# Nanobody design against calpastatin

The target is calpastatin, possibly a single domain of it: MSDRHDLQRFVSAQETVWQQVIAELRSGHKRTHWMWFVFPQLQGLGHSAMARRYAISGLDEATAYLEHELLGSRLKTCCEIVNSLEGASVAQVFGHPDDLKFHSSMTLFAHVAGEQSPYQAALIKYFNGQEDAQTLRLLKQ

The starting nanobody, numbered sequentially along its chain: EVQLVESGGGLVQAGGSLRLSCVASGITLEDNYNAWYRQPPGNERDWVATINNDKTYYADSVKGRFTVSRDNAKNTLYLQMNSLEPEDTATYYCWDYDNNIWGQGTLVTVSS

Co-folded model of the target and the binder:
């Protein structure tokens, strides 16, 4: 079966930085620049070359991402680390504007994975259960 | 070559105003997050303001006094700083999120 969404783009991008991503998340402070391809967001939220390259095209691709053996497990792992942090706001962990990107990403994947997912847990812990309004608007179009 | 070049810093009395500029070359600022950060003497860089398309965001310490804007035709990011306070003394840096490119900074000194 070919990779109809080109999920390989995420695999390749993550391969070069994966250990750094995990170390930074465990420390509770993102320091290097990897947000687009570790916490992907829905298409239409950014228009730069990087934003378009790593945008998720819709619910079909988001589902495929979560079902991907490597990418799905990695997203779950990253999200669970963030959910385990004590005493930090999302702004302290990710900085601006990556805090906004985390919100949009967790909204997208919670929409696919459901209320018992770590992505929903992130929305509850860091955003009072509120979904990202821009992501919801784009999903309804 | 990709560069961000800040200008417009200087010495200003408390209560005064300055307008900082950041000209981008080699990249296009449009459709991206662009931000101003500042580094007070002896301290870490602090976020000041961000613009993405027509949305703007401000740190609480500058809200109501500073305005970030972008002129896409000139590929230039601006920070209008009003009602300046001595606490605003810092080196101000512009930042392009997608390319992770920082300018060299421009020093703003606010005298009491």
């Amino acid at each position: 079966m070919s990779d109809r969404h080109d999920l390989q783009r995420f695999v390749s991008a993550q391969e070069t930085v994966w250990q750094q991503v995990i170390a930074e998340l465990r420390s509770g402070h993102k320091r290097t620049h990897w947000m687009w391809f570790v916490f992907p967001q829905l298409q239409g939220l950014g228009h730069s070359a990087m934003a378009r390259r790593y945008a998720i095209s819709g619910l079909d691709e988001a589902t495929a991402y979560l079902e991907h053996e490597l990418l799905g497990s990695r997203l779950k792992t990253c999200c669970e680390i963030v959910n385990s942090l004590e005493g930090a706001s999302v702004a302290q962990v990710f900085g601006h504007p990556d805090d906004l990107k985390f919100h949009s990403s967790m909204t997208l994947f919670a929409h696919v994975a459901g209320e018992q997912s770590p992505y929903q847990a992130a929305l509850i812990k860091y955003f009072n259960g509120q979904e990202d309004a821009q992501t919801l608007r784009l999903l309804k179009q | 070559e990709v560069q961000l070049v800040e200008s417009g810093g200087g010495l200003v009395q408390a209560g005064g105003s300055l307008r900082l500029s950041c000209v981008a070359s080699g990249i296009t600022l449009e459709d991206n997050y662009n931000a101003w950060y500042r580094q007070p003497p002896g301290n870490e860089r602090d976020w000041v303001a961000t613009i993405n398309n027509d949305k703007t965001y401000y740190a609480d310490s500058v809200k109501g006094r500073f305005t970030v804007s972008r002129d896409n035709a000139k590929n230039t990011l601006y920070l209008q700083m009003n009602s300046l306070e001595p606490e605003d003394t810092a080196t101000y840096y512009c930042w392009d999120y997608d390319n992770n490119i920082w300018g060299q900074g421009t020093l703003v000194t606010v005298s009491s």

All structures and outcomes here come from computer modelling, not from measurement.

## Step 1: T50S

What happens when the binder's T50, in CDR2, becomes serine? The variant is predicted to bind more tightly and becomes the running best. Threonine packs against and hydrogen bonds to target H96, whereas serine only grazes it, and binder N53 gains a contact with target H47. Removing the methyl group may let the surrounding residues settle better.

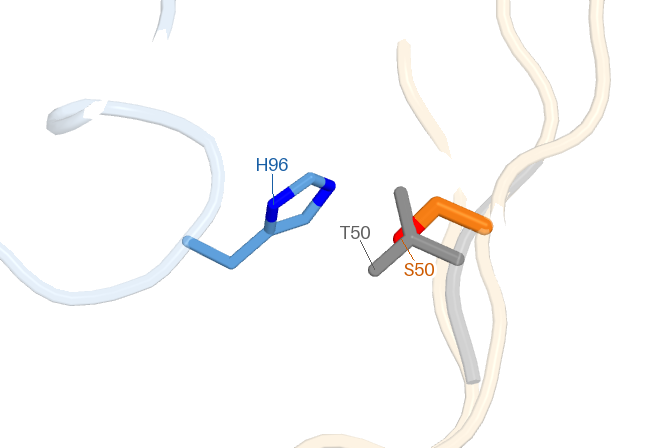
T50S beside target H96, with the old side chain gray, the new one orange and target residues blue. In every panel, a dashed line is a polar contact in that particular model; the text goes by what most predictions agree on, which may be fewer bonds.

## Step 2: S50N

Aim of the exercise -
Word for word, quote the lines of the material from the first line through the line with "The target is", both ends included.

Solution below -
# Nanobody design against calpastatin

The target is calpastatin, possibly a single domain of it: MSDRHDLQRFVSAQETVWQQVIAELRSGHKRTHWMWFVFPQLQGLGHSAMARRYAISGLDEATAYLEHELLGSRLKTCCEIVNSLEGASVAQVFGHPDDLKFHSSMTLFAHVAGEQSPYQAALIKYFNGQEDAQTLRLLKQ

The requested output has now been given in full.